■ **Description of the task**
Please give the records below back in full, exactly as shown.

■ **Exercise materials**
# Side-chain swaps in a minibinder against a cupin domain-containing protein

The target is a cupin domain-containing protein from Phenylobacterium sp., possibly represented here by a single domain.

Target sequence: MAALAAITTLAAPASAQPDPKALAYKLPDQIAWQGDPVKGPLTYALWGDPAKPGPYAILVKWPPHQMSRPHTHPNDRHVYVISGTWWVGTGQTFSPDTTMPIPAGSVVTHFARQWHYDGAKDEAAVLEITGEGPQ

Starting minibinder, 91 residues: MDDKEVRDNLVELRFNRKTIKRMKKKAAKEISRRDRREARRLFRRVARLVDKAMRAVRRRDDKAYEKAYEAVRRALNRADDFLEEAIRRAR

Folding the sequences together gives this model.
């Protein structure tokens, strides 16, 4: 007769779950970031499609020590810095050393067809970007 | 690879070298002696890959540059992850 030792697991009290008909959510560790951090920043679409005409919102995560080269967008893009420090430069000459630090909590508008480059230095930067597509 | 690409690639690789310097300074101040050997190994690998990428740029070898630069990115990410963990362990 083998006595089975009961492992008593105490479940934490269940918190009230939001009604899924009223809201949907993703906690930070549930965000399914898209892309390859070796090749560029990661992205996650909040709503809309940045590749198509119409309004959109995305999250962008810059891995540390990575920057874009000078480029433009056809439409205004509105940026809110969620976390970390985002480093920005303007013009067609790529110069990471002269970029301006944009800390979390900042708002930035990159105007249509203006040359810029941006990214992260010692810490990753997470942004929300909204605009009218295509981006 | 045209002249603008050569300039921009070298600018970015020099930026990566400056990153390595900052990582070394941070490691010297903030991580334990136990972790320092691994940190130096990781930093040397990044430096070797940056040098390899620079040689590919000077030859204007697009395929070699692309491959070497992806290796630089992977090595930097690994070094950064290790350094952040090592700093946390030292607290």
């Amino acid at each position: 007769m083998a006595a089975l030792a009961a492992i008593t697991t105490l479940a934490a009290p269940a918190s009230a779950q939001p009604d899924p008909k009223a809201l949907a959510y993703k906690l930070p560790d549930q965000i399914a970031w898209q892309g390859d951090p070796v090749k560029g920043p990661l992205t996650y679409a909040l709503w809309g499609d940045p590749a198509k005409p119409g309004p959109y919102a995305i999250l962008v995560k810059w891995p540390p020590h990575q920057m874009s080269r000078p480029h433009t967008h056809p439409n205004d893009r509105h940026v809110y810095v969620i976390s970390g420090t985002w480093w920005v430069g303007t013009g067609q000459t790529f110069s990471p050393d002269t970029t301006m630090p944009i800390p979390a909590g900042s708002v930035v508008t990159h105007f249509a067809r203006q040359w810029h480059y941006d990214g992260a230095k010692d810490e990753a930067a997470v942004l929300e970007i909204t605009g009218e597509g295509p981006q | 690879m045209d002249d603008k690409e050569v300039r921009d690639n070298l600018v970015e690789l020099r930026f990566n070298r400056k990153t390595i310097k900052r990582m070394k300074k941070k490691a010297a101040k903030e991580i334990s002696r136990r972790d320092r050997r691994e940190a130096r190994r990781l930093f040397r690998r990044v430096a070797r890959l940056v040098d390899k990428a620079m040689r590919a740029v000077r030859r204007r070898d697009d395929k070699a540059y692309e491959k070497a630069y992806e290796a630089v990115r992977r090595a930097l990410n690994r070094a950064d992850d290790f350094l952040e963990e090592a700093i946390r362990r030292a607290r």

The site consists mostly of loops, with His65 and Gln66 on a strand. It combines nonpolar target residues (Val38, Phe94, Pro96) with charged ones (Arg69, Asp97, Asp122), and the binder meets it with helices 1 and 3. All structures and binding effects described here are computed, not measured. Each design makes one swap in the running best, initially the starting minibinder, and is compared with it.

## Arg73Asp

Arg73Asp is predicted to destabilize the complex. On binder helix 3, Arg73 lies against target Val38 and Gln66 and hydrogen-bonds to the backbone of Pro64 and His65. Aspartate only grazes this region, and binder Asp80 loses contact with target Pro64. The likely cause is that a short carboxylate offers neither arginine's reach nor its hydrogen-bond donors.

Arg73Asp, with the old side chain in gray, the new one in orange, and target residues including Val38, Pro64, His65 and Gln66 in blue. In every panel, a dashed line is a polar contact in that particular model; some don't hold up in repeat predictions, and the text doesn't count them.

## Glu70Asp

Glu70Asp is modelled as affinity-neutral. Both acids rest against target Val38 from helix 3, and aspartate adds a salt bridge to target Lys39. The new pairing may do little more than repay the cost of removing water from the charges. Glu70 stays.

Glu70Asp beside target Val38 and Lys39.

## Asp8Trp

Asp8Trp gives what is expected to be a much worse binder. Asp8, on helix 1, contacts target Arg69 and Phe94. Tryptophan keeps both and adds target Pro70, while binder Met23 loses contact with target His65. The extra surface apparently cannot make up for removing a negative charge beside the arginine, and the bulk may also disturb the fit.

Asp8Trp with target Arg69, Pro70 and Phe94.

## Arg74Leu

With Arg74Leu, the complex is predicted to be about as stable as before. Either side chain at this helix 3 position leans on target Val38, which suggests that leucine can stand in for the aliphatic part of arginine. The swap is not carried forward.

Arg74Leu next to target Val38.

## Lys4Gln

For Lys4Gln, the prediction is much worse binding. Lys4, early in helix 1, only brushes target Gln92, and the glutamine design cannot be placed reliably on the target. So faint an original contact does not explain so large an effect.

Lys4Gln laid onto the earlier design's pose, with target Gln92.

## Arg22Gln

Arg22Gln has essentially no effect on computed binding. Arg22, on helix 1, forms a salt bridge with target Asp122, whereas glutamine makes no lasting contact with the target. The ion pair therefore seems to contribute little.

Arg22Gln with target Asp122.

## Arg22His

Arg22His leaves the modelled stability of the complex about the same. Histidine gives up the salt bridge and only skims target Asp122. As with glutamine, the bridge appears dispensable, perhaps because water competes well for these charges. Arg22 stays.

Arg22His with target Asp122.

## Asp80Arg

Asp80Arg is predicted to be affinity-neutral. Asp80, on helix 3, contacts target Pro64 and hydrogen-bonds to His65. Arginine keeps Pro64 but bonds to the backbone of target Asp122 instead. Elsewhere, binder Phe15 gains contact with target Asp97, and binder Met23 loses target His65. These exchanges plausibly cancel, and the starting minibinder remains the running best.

■ **Answer to this task**
# Side-chain swaps in a minibinder against a cupin domain-containing protein

The target is a cupin domain-containing protein from Phenylobacterium sp., possibly represented here by a single domain.

Target sequence: MAALAAITTLAAPASAQPDPKALAYKLPDQIAWQGDPVKGPLTYALWGDPAKPGPYAILVKWPPHQMSRPHTHPNDRHVYVISGTWWVGTGQTFSPDTTMPIPAGSVVTHFARQWHYDGAKDEAAVLEITGEGPQ

Starting minibinder, 91 residues: MDDKEVRDNLVELRFNRKTIKRMKKKAAKEISRRDRREARRLFRRVARLVDKAMRAVRRRDDKAYEKAYEAVRRALNRADDFLEEAIRRAR

Folding the sequences together gives this model.
């Protein structure tokens, strides 16, 4: 007769779950970031499609020590810095050393067809970007 | 690879070298002696890959540059992850 030792697991009290008909959510560790951090920043679409005409919102995560080269967008893009420090430069000459630090909590508008480059230095930067597509 | 690409690639690789310097300074101040050997190994690998990428740029070898630069990115990410963990362990 083998006595089975009961492992008593105490479940934490269940918190009230939001009604899924009223809201949907993703906690930070549930965000399914898209892309390859070796090749560029990661992205996650909040709503809309940045590749198509119409309004959109995305999250962008810059891995540390990575920057874009000078480029433009056809439409205004509105940026809110969620976390970390985002480093920005303007013009067609790529110069990471002269970029301006944009800390979390900042708002930035990159105007249509203006040359810029941006990214992260010692810490990753997470942004929300909204605009009218295509981006 | 045209002249603008050569300039921009070298600018970015020099930026990566400056990153390595900052990582070394941070490691010297903030991580334990136990972790320092691994940190130096990781930093040397990044430096070797940056040098390899620079040689590919000077030859204007697009395929070699692309491959070497992806290796630089992977090595930097690994070094950064290790350094952040090592700093946390030292607290």
């Amino acid at each position: 007769m083998a006595a089975l030792a009961a492992i008593t697991t105490l479940a934490a009290p269940a918190s009230a779950q939001p009604d899924p008909k009223a809201l949907a959510y993703k906690l930070p560790d549930q965000i399914a970031w898209q892309g390859d951090p070796v090749k560029g920043p990661l992205t996650y679409a909040l709503w809309g499609d940045p590749a198509k005409p119409g309004p959109y919102a995305i999250l962008v995560k810059w891995p540390p020590h990575q920057m874009s080269r000078p480029h433009t967008h056809p439409n205004d893009r509105h940026v809110y810095v969620i976390s970390g420090t985002w480093w920005v430069g303007t013009g067609q000459t790529f110069s990471p050393d002269t970029t301006m630090p944009i800390p979390a909590g900042s708002v930035v508008t990159h105007f249509a067809r203006q040359w810029h480059y941006d990214g992260a230095k010692d810490e990753a930067a997470v942004l929300e970007i909204t605009g009218e597509g295509p981006q | 690879m045209d002249d603008k690409e050569v300039r921009d690639n070298l600018v970015e690789l020099r930026f990566n070298r400056k990153t390595i310097k900052r990582m070394k300074k941070k490691a010297a101040k903030e991580i334990s002696r136990r972790d320092r050997r691994e940190a130096r190994r990781l930093f040397r690998r990044v430096a070797r890959l940056v040098d390899k990428a620079m040689r590919a740029v000077r030859r204007r070898d697009d395929k070699a540059y692309e491959k070497a630069y992806e290796a630089v990115r992977r090595a930097l990410n690994r070094a950064d992850d290790f350094l952040e963990e090592a700093i946390r362990r030292a607290r």

The site consists mostly of loops, with His65 and Gln66 on a strand. It combines nonpolar target residues (Val38, Phe94, Pro96) with charged ones (Arg69, Asp97, Asp122), and the binder meets it with helices 1 and 3. All structures and binding effects described here are computed, not measured. Each design makes one swap in the running best, initially the starting minibinder, and is compared with it.

## Arg73Asp

Arg73Asp is predicted to destabilize the complex. On binder helix 3, Arg73 lies against target Val38 and Gln66 and hydrogen-bonds to the backbone of Pro64 and His65. Aspartate only grazes this region, and binder Asp80 loses contact with target Pro64. The likely cause is that a short carboxylate offers neither arginine's reach nor its hydrogen-bond donors.

Arg73Asp, with the old side chain in gray, the new one in orange, and target residues including Val38, Pro64, His65 and Gln66 in blue. In every panel, a dashed line is a polar contact in that particular model; some don't hold up in repeat predictions, and the text doesn't count them.

## Glu70Asp

Glu70Asp is modelled as affinity-neutral. Both acids rest against target Val38 from helix 3, and aspartate adds a salt bridge to target Lys39. The new pairing may do little more than repay the cost of removing water from the charges. Glu70 stays.

Glu70Asp beside target Val38 and Lys39.

## Asp8Trp

Asp8Trp gives what is expected to be a much worse binder. Asp8, on helix 1, contacts target Arg69 and Phe94. Tryptophan keeps both and adds target Pro70, while binder Met23 loses contact with target His65. The extra surface apparently cannot make up for removing a negative charge beside the arginine, and the bulk may also disturb the fit.

Asp8Trp with target Arg69, Pro70 and Phe94.

## Arg74Leu

With Arg74Leu, the complex is predicted to be about as stable as before. Either side chain at this helix 3 position leans on target Val38, which suggests that leucine can stand in for the aliphatic part of arginine. The swap is not carried forward.

Arg74Leu next to target Val38.

## Lys4Gln

For Lys4Gln, the prediction is much worse binding. Lys4, early in helix 1, only brushes target Gln92, and the glutamine design cannot be placed reliably on the target. So faint an original contact does not explain so large an effect.

Lys4Gln laid onto the earlier design's pose, with target Gln92.

## Arg22Gln

Arg22Gln has essentially no effect on computed binding. Arg22, on helix 1, forms a salt bridge with target Asp122, whereas glutamine makes no lasting contact with the target. The ion pair therefore seems to contribute little.

Arg22Gln with target Asp122.

## Arg22His

Arg22His leaves the modelled stability of the complex about the same. Histidine gives up the salt bridge and only skims target Asp122. As with glutamine, the bridge appears dispensable, perhaps because water competes well for these charges. Arg22 stays.

Arg22His with target Asp122.

## Asp80Arg

Asp80Arg is predicted to be affinity-neutral. Asp80, on helix 3, contacts target Pro64 and hydrogen-bonds to His65. Arginine keeps Pro64 but bonds to the backbone of target Asp122 instead. Elsewhere, binder Phe15 gains contact with target Asp97, and binder Met23 loses target His65. These exchanges plausibly cancel, and the starting minibinder remains the running best.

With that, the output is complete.